4 or 5 Truths About the Sky Falling

I’ve been working on other posts, but then I saw today’s paper, and the stock market drop. You want good reading? How about 60% of Americans say depression likely (A CNN poll). Or the much more reassuring Then and Now. I recognize that my place in blogging is something like baby-boomer ex-hippy MBA entrepreneur, which doesn’t include this post.  But I can’t help it. 

In case you’re wondering, my list of 7 points here is titled as "4 or 5 truths" because some of these points are only half true.

  1. Business will go on. Your business will do just fine if you continue to offer customers goods or services they want to buy, and they have money to spend. But there’s no denying some spots are better than others. Real estate’s going to suffer. Banking’s going to suffer. 
  2. It’s surprising how well the high end holds up in tough times. Gourmet foods, expensive coffee, and other so-called "affordable luxuries" tend to do well. Apple stores were crowded yesterday. 
  3. Price-driven strategies do well. Old Navy was crowded yesterday
  4. There’s a morality play (sorry, I was an English major once) embedded here. As a nation, a society, we played all grasshopper, not ant, for a generation. We consume, we don’t save. When it was time to tighten belts, we didn’t; our politicians wanted to be popular, not right. We built guns and butter both, not — as the classic economics texts suggested — one or the other.

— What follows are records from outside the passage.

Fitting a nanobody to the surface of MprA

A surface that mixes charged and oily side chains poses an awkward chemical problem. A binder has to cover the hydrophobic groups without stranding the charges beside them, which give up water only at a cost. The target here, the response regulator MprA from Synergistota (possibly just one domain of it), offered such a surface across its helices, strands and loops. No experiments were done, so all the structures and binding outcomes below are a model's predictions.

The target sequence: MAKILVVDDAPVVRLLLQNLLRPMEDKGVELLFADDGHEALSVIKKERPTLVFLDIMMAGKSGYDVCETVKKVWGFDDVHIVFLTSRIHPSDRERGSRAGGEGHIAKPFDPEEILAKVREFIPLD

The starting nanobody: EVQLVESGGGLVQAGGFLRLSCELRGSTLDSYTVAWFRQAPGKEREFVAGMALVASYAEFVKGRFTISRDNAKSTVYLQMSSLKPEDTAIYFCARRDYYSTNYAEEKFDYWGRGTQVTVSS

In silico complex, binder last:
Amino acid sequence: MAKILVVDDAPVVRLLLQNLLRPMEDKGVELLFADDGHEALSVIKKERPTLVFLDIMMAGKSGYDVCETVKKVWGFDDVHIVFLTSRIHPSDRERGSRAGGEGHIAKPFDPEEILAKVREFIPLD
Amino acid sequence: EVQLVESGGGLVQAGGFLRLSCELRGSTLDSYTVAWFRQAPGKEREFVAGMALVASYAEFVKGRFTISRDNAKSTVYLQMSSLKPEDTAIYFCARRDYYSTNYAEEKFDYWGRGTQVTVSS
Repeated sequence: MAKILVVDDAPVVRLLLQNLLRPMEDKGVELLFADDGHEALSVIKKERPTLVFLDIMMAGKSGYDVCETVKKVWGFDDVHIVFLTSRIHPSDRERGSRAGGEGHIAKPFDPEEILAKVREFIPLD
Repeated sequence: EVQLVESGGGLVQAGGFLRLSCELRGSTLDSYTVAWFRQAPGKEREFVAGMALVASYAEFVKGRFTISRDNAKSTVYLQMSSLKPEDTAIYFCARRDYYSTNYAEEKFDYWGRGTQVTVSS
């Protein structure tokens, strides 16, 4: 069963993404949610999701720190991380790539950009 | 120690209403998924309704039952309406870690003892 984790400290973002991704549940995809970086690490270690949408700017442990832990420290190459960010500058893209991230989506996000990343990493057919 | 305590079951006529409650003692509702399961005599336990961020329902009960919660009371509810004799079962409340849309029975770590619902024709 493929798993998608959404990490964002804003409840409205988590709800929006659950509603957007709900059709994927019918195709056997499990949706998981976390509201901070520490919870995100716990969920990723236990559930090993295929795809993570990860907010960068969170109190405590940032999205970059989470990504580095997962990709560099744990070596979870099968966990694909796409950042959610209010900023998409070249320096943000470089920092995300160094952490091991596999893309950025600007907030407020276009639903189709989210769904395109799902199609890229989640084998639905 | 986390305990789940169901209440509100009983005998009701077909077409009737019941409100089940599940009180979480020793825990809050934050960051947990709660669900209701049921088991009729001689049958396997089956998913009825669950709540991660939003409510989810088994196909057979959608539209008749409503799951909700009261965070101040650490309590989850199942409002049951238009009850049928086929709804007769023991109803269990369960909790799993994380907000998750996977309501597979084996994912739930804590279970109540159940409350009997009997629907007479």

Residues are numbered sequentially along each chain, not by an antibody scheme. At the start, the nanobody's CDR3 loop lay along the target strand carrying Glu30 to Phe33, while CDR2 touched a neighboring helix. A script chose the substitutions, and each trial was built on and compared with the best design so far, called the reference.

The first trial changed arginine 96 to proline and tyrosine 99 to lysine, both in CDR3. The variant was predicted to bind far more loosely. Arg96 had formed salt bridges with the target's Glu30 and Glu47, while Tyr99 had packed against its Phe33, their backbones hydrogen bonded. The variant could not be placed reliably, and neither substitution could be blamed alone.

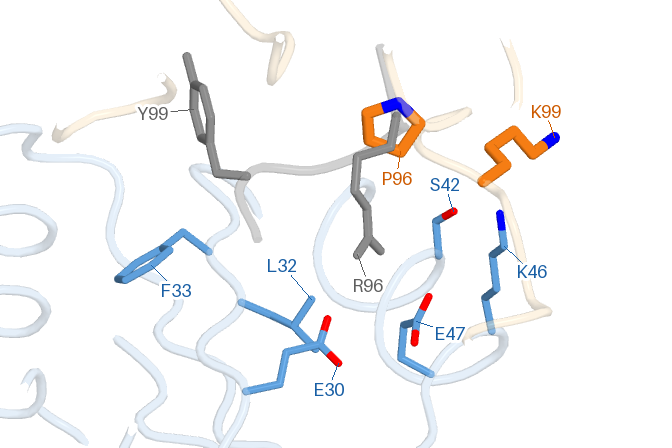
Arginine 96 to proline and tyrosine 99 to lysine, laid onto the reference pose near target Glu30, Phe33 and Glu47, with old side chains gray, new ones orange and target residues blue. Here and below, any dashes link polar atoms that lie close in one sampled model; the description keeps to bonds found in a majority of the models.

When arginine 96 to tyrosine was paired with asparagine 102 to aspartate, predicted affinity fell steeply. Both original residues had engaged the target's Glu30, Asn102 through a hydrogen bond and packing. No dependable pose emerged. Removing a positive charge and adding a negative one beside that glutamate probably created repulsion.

We attracted savings from the societies that save (Asia, Europe) to substitute for savings in our own country. 
  5. Flash back to the 1980 presidential campaign. Jimmy Carter ran against Ronald Reagan. Carter preached common sense and restraint, with a touch of sacrifice, because we were consuming so much more than we were producing. We’d had two energy shortages just before that, and we were in the middle of a credit crunch. Reagan parried Carter’s statesmanlike warnings with his reassurance. We can have it all. We are, after all, us. Reagan won. 
  6. If you wonder why neither presidential candidate spoke of the belt tightening and tough times and sacrifice that are obviously coming, during the debate last Tuesday, see point 5 above. 
  7. Why exactly right now? All this is happening during the last few weeks of a lame-duck administration; one that has the lowest approval ratings on record. Confidence is so important right now. But we have the election uncertainty to compound it. Would this have played out the same way in late January? I think not. I’m sure it wouldn’t have been as bad. The people in power next January will presumably be able to speak truth, and wield credibility, without worrying about an election in weeks. Could sounding the alarm bell have waited until January? I don’t know. Do you?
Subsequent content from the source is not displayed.